季容锁骨间的咬痕还没有完全消失,不太清晰的牙印是他给他的相父盖的章。
已经过了几天,咬痕似乎快要消失,男人若有所思地看着。
热气蒸腾在两人之间,给视线也蒙上了一层白雾。
季容缩在浴桶中,双手挡在身前,作用却是微乎其微,只能给自己带来一些心理安慰。
脚踝和手腕上都还被锁链锁住,而这种时候,他的思绪还能跑偏:倒真有一种金屋藏娇的感……
突然间,季容警惕地抬头,视线仍是一片黑暗,但他敏锐地感觉到了男人在向他逼近。
下一刻,他的下巴被掐住,往上一抬,随后锁骨间骤然一痛,男人尖锐的牙齿咬进了他的皮肉,痛意从那处被咬的地方扩散开,而伴随着痛意而来的,便是男人身上的那股冷冽香。
他“嘶”了一声,感受到男人的牙齿离开了他的锁骨,而后淡淡的血味传进了他的鼻尖,他察觉到锁骨在冒出血珠,并在一滴滴的往下流淌。
血珠从牙印处冒出,流过季容不带一丝赘肉的腰腹,顺着流畅的线条往下,最后浸入水中,被稀释不见。
祁照玄俯身,在咬痕处将血珠舔舐,引起了季容的一阵战栗。
他愉悦地感受着季容的发抖。
强烈得无法忽视的视线一寸寸侵略,本应极度羞耻,季容却发现自己有点起了反应。
澄澈的水面遮不住任何东西,季容听见了祁照玄的轻笑。
季容全身都快炸起来了,恼羞成怒般地再次往外泼水。
“朕帮相父沐浴。
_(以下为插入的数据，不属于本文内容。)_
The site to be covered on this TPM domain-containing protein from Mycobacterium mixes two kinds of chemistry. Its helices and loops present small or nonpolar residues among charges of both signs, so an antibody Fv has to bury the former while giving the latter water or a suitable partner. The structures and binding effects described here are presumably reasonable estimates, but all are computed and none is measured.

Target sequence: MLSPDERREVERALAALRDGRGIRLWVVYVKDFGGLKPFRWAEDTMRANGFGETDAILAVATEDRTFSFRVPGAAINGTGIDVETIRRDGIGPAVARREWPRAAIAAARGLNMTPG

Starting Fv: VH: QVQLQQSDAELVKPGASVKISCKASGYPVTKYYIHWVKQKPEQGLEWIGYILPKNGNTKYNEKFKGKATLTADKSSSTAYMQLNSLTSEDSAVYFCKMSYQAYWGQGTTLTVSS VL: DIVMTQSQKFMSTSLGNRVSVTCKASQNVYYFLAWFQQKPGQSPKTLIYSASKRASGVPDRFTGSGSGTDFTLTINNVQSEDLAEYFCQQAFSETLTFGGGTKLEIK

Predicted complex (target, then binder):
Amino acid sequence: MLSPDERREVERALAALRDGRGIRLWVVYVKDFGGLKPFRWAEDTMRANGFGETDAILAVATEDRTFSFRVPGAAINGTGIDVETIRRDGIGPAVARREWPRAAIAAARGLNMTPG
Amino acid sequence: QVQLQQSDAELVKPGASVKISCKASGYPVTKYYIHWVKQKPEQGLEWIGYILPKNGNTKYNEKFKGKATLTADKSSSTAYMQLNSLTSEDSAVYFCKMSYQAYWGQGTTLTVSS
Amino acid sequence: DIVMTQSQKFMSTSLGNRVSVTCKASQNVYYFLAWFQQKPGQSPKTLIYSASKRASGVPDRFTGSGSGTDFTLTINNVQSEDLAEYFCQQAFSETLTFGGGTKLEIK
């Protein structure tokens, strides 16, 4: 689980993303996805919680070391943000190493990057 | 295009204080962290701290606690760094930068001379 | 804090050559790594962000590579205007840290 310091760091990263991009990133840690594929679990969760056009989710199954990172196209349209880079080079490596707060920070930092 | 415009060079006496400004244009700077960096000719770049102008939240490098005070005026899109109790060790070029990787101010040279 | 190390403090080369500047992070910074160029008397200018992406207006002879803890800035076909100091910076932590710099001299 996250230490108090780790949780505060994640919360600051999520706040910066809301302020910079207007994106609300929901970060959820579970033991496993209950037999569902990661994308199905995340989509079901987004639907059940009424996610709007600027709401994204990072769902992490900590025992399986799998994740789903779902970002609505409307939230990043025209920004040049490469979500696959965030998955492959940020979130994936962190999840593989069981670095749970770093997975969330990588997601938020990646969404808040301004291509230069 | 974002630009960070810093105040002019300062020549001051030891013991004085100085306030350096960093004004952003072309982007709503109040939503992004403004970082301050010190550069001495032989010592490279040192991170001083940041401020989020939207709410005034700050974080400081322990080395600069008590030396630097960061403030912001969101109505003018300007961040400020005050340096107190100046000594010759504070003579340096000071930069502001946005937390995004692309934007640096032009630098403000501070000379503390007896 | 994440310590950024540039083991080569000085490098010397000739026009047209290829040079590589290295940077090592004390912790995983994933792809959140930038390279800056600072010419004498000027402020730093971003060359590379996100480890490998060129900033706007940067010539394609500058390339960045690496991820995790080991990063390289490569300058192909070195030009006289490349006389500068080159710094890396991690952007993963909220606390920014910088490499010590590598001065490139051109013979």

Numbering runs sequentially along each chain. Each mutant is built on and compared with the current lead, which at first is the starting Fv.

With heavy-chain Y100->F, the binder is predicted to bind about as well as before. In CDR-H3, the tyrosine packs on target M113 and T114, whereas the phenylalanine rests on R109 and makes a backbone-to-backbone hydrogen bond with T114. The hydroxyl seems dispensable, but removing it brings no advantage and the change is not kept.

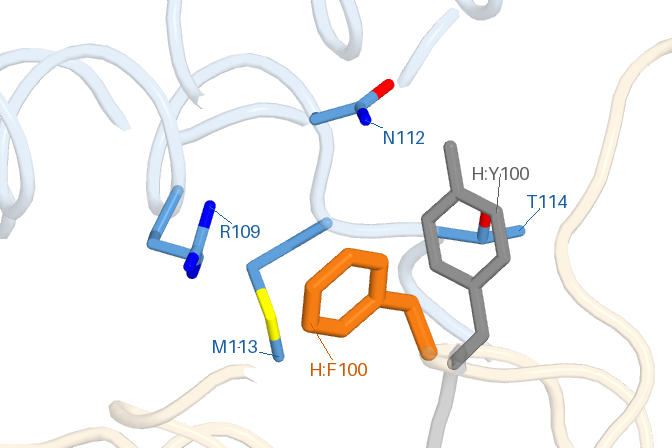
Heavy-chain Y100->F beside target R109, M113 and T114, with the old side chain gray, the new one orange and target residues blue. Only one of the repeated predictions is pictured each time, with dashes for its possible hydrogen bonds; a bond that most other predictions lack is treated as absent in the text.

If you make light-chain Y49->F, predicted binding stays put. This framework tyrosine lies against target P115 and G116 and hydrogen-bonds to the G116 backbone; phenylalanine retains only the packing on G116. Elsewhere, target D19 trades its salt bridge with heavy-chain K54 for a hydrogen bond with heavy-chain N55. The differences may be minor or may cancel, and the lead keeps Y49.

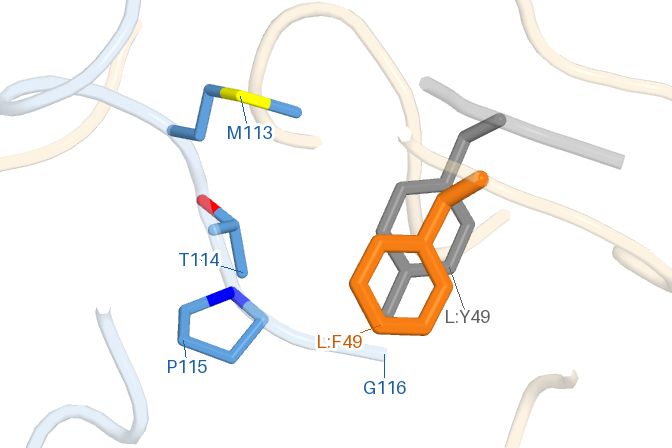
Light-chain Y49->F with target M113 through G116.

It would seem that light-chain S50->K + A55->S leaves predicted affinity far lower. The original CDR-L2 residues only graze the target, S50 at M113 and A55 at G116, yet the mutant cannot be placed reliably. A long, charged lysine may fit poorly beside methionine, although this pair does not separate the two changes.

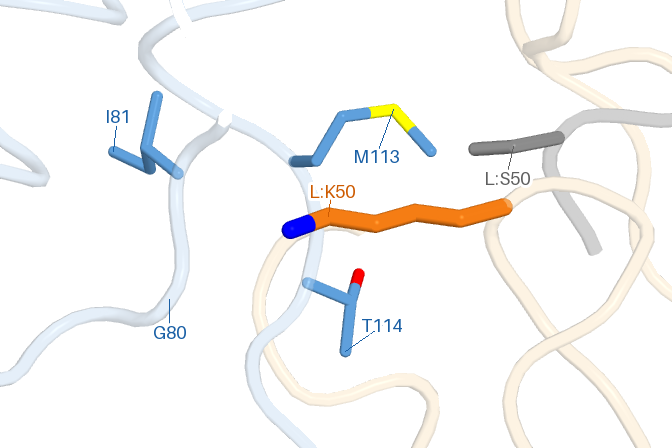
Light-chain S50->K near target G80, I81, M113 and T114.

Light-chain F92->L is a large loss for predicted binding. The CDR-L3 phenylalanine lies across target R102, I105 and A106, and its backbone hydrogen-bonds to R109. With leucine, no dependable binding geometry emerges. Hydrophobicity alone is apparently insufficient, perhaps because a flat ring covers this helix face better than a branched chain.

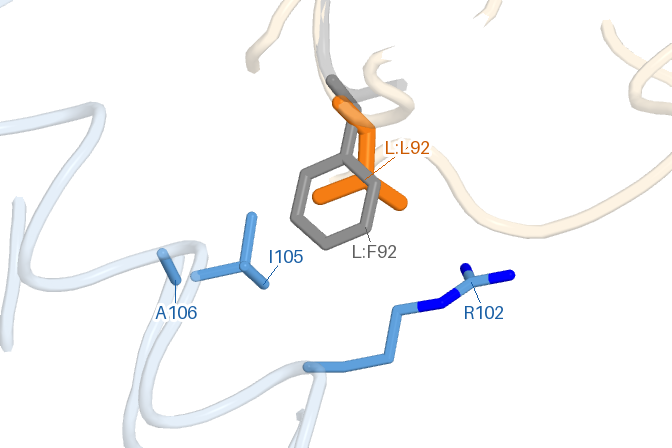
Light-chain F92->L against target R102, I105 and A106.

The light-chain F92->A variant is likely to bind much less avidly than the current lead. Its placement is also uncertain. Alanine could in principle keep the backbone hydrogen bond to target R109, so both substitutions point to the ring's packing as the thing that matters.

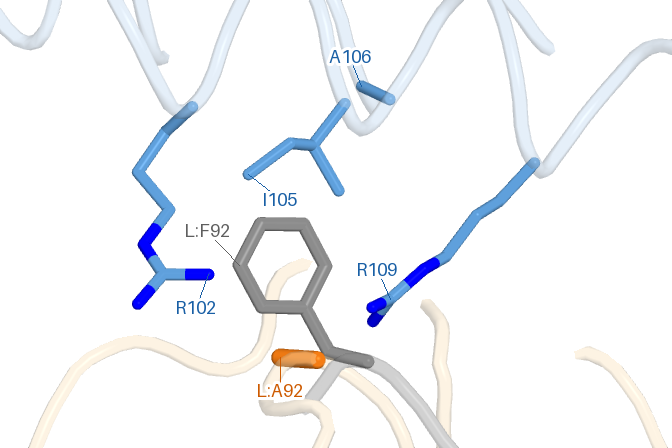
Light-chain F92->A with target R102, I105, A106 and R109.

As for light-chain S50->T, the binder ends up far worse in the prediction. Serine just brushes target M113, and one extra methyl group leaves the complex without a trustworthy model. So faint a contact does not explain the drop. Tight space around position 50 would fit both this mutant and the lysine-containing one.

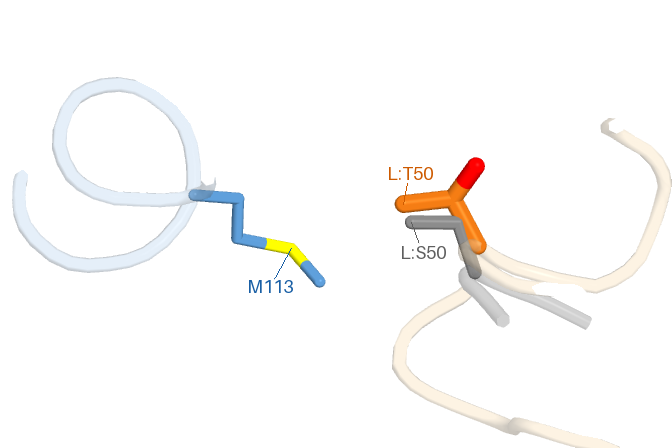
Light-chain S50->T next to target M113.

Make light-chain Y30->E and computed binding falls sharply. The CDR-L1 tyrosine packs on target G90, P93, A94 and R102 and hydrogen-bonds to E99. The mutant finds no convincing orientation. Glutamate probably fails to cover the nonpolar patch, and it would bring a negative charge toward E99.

”
“不要。”
祁照玄笑了一声,端详着眼前的人。
明明冷着脸在说话,但因为脸颊羞耻得泛红,而变得愈发可爱。
祁照玄的手拨了拨水面,不听不管季容的拒绝。
在绝对的力量面前无论怎么据理力争都最终会无济于事。
季容被迫在男人的帮助下沐浴完后,又被仔细擦干身上的水珠,最后只着了一件单薄的亵衣,被男人抱回了床榻。
身上好歹是有了一件遮蔽的衣物,季容终于抬手摘下了丝缎。
久久处于黑暗之中的眼睛骤然接触到殿中明亮的烛光,顿时被晃了一下,但立马又被一双大手挡住了。
缓了一会儿后,季容睁开了眼睛。
祁照玄感受到手心里的睫毛一闪一闪,弄得他的手心发痒。
某个地方难遏的感觉越发强烈,也使得他愈发难受。